**WHAT THIS TASK INVOLVES**
Go to the line holding "M39S/L41R near target" in the entries below and write out exactly every line down to and including the line holding "## Step 2: N9Y/F38Y".

-- SUPPLIED INFORMATION follows --

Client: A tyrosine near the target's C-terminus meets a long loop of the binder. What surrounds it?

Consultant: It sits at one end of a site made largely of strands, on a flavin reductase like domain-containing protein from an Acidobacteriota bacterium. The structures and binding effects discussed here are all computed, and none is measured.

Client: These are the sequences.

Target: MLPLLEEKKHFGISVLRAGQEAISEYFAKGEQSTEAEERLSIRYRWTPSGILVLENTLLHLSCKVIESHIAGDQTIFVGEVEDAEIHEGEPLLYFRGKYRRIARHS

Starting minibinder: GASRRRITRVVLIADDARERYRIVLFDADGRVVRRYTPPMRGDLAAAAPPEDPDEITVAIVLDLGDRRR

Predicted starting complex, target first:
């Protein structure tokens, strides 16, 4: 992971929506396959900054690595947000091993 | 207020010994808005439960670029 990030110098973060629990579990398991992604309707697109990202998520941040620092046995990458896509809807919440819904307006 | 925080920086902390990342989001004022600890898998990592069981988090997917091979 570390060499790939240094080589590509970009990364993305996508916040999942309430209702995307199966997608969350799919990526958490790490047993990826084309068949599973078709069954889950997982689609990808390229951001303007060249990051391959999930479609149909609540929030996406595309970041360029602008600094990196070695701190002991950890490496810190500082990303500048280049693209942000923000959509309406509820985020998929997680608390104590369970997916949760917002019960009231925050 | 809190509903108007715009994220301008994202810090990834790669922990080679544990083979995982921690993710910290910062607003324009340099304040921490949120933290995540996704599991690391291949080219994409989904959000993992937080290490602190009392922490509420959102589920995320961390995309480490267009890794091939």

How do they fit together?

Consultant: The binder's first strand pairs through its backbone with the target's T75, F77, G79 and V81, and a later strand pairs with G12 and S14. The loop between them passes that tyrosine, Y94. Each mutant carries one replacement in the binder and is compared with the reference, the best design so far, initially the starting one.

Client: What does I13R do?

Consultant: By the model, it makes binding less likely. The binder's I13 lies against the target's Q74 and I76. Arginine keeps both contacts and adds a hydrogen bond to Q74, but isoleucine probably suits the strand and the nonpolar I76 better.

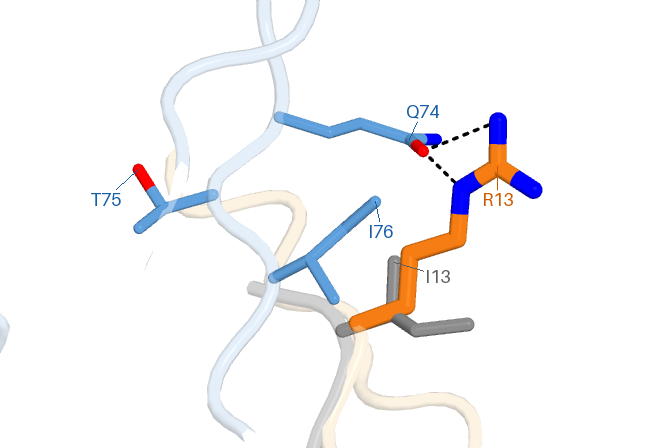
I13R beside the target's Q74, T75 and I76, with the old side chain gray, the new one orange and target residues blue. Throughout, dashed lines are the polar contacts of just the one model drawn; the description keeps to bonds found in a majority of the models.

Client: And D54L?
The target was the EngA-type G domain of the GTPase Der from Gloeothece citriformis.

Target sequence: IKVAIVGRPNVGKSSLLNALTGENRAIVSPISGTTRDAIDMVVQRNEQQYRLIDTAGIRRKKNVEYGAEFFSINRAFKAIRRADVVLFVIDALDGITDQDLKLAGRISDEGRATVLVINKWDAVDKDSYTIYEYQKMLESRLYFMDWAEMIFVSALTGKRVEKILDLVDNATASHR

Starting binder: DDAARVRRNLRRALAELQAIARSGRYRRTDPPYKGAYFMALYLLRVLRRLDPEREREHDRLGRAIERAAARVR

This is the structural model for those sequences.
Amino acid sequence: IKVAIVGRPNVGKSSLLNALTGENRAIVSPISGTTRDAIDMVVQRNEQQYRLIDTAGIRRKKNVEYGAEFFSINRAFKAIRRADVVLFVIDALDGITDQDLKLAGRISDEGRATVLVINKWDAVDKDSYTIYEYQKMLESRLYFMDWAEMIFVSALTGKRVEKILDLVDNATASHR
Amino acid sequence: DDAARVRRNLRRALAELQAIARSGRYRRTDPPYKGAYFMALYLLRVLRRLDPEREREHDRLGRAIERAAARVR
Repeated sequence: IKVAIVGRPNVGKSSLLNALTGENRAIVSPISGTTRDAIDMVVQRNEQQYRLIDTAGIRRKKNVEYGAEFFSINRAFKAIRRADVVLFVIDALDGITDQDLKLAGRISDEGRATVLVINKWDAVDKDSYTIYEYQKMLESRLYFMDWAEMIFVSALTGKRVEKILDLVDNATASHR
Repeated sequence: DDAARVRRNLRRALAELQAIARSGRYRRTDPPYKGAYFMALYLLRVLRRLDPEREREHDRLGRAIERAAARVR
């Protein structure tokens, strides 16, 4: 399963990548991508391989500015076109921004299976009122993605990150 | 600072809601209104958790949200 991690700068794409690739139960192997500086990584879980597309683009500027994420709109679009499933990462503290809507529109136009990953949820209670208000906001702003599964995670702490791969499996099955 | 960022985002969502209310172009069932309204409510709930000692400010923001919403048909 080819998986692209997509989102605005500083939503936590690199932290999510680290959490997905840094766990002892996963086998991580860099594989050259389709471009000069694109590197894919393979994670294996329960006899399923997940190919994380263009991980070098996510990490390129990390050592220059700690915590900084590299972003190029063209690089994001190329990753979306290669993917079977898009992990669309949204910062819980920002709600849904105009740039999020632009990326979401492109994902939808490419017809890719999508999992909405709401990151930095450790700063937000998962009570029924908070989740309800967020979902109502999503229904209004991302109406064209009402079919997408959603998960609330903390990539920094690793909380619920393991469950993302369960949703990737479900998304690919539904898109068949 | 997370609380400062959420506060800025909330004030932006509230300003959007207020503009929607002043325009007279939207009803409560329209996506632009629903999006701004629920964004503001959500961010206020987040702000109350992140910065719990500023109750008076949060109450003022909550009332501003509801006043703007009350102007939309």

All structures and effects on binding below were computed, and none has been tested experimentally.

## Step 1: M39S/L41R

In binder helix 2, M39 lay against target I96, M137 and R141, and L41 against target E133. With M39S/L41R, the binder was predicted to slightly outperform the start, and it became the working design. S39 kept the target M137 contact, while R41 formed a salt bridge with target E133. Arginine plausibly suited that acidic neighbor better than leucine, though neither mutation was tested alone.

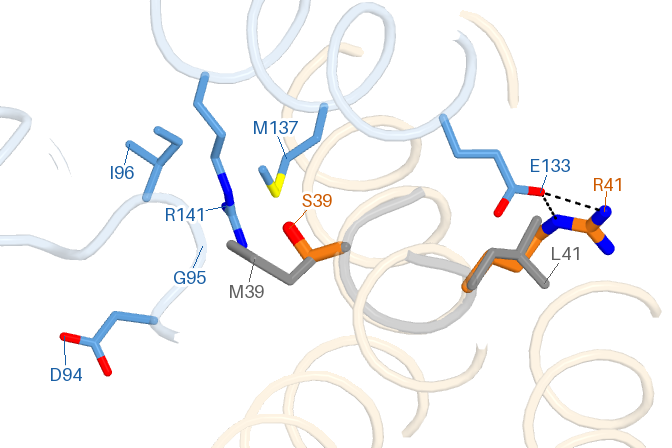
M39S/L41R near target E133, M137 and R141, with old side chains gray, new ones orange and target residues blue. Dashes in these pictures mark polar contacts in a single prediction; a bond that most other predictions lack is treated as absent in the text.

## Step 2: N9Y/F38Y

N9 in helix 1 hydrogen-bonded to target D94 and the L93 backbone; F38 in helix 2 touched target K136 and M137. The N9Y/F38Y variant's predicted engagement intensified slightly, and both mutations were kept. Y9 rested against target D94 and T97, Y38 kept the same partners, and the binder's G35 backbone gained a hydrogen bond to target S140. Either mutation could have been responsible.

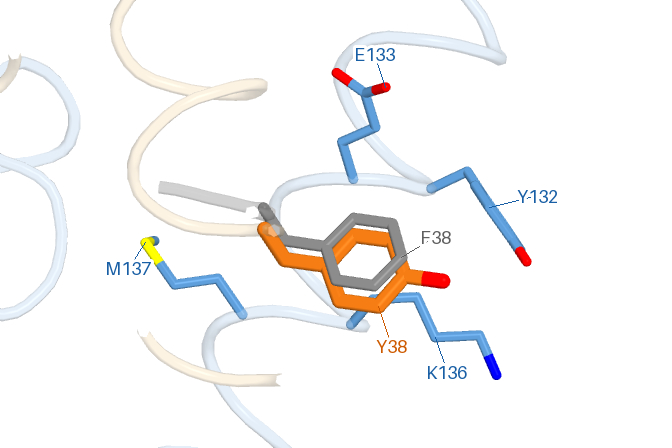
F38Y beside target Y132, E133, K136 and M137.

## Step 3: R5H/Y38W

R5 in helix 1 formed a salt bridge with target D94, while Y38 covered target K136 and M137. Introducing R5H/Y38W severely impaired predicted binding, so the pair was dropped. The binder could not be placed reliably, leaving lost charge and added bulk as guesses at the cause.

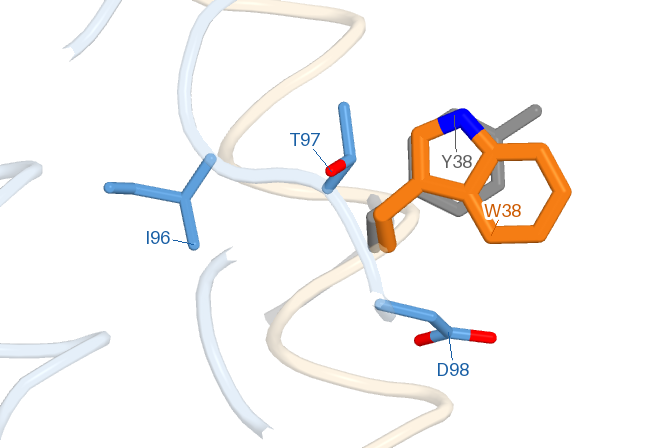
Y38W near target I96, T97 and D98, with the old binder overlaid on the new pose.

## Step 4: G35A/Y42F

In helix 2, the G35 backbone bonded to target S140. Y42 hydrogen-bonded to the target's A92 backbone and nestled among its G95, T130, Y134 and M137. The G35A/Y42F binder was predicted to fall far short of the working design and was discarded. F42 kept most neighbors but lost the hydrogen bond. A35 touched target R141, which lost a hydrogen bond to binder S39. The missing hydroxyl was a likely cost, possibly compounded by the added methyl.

-- SUPPLIED INFORMATION concluded --

**EXERCISE RESULT**
M39S/L41R near target E133, M137 and R141, with old side chains gray, new ones orange and target residues blue. Dashes in these pictures mark polar contacts in a single prediction; a bond that most other predictions lack is treated as absent in the text.

## Step 2: N9Y/F38Y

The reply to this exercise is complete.